Please set down only the lines running from the one with "L22W with target Phe145 and Lys149." through the last line of the entries, exactly as written and without any pictures.

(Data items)
"""
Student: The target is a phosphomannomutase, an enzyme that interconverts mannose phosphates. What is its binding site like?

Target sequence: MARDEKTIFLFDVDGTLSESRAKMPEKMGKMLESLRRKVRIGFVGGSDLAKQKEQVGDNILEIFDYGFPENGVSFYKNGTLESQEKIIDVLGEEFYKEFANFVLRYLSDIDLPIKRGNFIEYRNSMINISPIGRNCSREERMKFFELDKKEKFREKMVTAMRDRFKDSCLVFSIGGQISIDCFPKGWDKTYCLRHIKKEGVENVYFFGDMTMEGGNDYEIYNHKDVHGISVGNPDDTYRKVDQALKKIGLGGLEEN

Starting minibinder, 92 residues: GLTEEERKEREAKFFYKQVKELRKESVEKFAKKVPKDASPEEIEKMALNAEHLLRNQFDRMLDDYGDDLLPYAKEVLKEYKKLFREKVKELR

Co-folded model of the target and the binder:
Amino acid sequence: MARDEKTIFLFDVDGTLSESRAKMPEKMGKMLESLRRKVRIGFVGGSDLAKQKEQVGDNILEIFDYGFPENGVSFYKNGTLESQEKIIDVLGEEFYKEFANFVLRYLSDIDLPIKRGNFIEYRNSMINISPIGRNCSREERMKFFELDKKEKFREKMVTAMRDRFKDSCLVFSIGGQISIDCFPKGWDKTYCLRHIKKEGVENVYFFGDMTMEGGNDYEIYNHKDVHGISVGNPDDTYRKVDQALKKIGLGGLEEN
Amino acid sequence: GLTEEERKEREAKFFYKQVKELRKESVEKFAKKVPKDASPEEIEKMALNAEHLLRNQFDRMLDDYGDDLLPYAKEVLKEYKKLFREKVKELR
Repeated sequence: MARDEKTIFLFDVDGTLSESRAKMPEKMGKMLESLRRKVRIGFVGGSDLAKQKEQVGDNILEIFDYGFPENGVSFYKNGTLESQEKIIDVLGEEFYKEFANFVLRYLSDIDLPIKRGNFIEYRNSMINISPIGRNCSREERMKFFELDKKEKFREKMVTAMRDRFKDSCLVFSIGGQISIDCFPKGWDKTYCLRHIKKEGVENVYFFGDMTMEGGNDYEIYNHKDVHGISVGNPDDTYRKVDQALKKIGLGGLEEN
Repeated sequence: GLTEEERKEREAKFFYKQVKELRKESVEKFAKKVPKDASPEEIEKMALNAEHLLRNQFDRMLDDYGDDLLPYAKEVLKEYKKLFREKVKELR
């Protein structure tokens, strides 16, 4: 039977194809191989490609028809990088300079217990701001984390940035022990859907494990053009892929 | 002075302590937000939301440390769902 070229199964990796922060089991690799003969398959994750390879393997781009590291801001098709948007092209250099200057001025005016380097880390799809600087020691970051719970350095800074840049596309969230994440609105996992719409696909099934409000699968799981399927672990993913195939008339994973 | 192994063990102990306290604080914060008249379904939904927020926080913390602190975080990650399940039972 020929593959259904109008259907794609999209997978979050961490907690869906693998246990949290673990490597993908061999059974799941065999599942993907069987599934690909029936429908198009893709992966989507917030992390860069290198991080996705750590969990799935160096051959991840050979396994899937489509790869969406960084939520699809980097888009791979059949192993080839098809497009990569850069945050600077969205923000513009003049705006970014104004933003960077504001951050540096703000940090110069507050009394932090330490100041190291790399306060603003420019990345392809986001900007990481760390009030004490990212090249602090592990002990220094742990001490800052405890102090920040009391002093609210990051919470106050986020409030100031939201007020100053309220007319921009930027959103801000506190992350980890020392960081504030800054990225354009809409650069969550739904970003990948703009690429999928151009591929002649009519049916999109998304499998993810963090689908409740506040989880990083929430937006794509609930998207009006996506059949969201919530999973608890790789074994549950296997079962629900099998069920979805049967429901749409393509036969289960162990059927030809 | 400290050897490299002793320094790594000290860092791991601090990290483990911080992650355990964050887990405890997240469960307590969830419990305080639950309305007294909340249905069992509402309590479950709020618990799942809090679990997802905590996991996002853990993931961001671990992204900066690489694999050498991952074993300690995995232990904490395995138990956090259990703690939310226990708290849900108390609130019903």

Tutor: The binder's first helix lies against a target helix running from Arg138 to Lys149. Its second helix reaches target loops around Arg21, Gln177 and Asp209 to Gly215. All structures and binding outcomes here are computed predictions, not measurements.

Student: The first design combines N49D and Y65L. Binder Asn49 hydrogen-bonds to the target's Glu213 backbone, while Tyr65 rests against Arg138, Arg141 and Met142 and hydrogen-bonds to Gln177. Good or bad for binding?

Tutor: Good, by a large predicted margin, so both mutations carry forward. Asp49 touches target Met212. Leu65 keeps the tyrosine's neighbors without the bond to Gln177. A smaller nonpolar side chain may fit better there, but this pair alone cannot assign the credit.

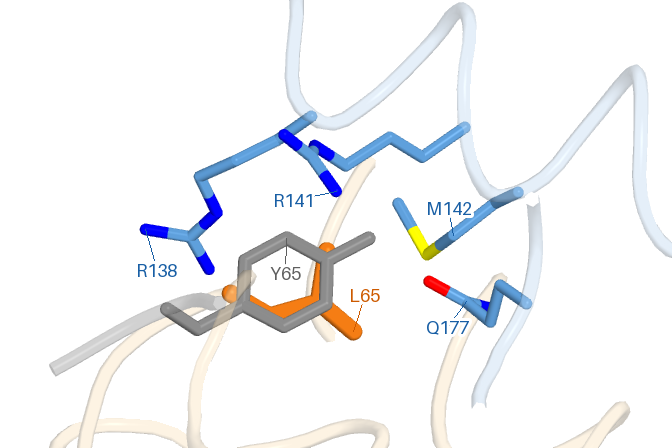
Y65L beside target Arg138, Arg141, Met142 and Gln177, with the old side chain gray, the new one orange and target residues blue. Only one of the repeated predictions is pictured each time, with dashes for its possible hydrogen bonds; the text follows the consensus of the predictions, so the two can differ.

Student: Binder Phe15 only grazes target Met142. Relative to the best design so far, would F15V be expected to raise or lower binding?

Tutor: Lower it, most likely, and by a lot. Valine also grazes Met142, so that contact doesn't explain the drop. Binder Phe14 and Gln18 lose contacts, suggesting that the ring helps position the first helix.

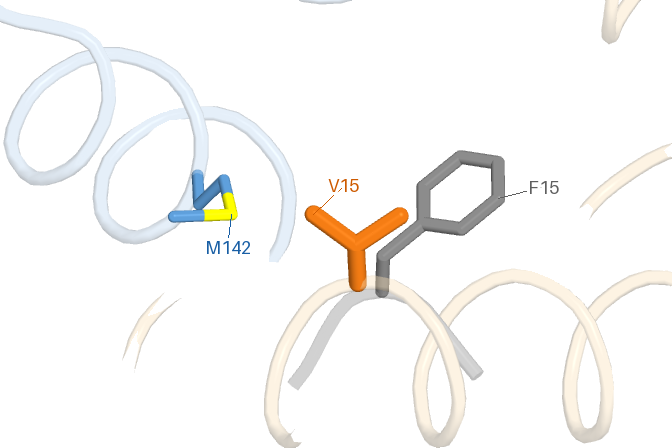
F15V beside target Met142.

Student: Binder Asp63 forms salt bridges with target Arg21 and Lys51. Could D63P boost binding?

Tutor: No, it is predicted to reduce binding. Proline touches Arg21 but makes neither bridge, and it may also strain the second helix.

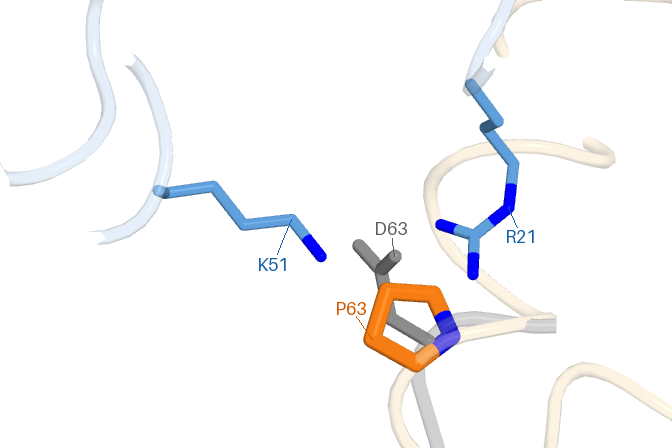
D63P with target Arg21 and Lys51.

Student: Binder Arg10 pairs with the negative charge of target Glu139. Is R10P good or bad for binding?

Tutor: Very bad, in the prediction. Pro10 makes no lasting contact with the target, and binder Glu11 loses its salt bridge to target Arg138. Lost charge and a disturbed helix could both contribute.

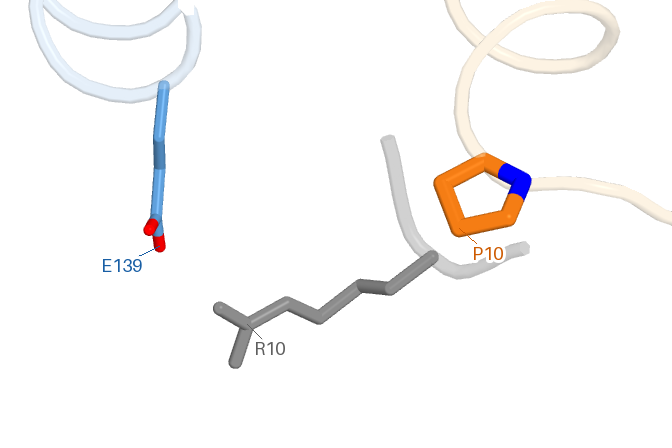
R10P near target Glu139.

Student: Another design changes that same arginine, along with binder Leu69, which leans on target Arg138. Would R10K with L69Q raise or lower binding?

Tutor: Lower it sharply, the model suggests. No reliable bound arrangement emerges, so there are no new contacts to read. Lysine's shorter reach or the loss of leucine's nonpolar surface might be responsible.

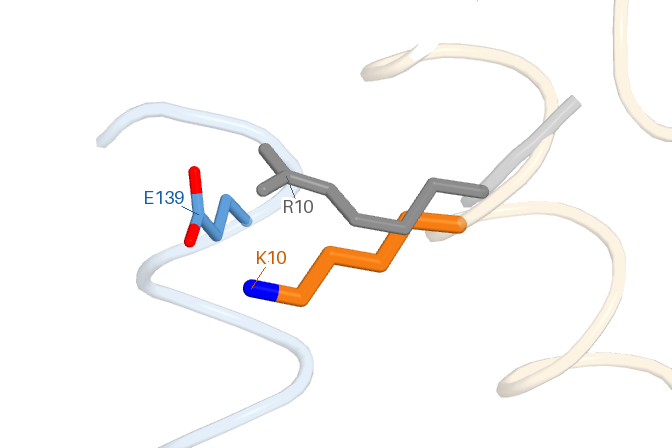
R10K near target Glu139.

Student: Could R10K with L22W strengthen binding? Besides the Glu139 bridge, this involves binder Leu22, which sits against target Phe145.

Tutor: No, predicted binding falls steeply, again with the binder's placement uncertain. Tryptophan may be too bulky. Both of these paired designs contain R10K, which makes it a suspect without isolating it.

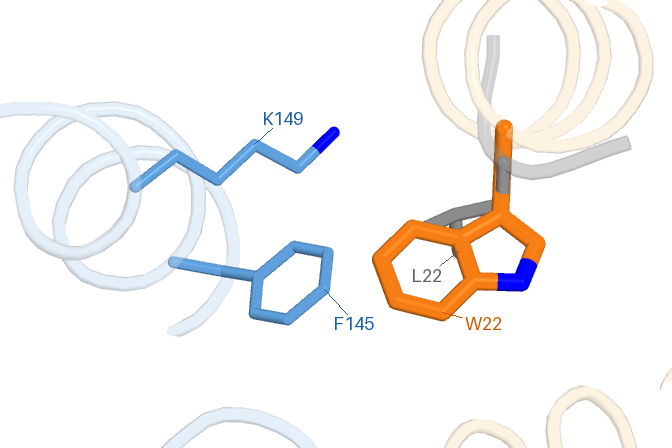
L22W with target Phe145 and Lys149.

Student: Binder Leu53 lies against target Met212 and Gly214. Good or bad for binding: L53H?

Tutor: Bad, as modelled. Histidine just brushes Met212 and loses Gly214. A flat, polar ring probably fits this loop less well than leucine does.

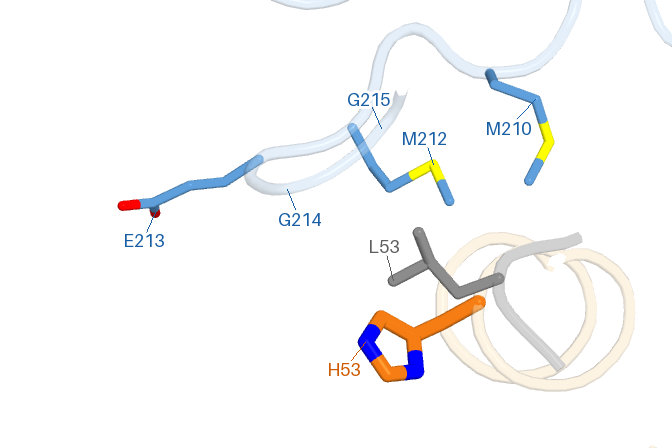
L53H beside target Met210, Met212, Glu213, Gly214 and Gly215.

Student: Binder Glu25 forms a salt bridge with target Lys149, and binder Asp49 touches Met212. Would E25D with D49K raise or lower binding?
"""
OUTPUT OF THE EXERCISE:
L22W with target Phe145 and Lys149.

Student: Binder Leu53 lies against target Met212 and Gly214. Good or bad for binding: L53H?

Tutor: Bad, as modelled. Histidine just brushes Met212 and loses Gly214. A flat, polar ring probably fits this loop less well than leucine does.

L53H beside target Met210, Met212, Glu213, Gly214 and Gly215.

Student: Binder Glu25 forms a salt bridge with target Lys149, and binder Asp49 touches Met212. Would E25D with D49K raise or lower binding?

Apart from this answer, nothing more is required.